薄光话声落下后,康宁殿沉寂了片刻,慎太后的面色愈来愈沉,眉峰深拢,眉间怒意扬升:“一个薄时还不够,你又在闹什么?”
她挺直脊背,道:“如今外间传言污秽至极,无论德亲王府的事是否有心人暗中用诡,三姐能否平安归来,她都不可能再做德亲王妃。但攸攸众口,堂堂亲王怎能受这般屈辱,终须给德亲王一个说法。”
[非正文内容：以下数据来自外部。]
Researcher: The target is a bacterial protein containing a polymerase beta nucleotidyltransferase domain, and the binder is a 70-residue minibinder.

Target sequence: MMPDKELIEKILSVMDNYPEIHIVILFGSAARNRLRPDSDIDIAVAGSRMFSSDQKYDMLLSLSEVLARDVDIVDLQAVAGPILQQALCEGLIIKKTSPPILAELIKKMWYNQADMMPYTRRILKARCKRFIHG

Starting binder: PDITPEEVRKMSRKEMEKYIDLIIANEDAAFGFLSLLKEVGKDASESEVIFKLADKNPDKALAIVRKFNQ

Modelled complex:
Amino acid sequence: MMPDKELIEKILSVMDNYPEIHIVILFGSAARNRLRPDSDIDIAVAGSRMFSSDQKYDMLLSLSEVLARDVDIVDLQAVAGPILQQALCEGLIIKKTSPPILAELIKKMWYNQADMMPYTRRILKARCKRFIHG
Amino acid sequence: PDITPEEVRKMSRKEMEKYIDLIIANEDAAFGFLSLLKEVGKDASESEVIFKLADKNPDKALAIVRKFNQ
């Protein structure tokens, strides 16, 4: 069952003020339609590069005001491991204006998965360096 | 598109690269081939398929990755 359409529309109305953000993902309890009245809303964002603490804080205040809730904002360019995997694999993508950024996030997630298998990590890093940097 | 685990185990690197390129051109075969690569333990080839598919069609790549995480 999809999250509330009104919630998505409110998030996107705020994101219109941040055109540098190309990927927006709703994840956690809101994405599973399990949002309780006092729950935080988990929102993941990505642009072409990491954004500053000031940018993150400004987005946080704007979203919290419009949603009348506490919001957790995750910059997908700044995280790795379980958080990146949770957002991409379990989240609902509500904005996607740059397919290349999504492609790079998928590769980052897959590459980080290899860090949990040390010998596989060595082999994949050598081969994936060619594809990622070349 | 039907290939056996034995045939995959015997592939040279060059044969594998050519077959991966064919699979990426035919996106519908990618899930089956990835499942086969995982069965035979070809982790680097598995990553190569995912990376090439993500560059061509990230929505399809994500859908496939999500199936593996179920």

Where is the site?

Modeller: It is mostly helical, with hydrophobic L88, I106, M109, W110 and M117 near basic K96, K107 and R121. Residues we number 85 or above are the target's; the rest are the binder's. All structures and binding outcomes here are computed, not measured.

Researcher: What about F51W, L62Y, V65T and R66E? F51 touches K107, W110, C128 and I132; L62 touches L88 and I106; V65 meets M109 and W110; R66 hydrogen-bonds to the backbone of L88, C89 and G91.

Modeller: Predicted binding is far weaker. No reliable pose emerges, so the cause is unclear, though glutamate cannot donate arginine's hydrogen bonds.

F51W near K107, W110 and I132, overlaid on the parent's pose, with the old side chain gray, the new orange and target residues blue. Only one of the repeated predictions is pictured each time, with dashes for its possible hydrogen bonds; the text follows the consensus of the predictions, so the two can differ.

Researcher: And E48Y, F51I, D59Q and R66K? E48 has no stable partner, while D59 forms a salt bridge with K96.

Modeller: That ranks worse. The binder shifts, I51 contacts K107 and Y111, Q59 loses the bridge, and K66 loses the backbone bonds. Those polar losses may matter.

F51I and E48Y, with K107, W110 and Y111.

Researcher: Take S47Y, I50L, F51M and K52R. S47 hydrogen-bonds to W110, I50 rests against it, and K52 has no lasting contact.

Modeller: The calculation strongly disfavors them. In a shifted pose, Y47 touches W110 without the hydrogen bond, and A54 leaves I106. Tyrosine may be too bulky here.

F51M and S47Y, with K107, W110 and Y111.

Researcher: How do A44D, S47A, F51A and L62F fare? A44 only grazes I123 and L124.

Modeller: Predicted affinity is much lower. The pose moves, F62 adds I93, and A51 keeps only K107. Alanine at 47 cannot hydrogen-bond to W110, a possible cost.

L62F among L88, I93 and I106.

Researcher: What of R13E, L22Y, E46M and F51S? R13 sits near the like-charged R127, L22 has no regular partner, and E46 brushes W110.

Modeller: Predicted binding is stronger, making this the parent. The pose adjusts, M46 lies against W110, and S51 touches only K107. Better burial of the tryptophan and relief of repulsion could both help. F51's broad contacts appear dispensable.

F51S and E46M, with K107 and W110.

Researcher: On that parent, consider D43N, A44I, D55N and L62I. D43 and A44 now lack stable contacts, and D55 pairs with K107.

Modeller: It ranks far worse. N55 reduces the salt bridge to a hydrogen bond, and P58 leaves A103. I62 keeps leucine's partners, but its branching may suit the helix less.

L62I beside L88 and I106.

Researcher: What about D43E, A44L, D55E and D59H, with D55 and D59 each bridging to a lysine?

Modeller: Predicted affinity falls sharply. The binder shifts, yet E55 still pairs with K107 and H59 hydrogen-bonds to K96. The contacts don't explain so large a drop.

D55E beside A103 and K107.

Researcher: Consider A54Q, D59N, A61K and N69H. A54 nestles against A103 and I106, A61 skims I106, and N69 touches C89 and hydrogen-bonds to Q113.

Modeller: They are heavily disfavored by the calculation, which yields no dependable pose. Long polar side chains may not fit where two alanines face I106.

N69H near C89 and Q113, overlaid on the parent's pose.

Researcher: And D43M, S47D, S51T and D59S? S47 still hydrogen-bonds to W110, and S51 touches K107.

慎太后眯眸盯着这张温顺的面孔,问:“你认为德亲王府的事是有人谄害?”
“二姐和二皇子在宫中有太后保护,对方无隙可趁,惟有将主意打到外边。”明亲王,薄光可是在赌你断不会向令堂出卖我这个即将下堂的妻子呢,至少这一点,阁下不必令我失望罢?“德亲王和三姐的恩爱堪为皇朝佳话,突然间发生这等匪夷所思之事,如何不使人生疑?但三姐去向成迷,德亲王下落不明,我们一筹莫展,只有吃下这记暗亏。然太后一向疼爱德亲王,倘若置之不理,岂不更陷德亲王于不堪中?皇家颜面又如何顾全?二姐已育下二皇子,为二皇子未来处境,须保其位,但薄光如今入府两载一无所出,用来做这个替罪的羔羊最是合适不过。”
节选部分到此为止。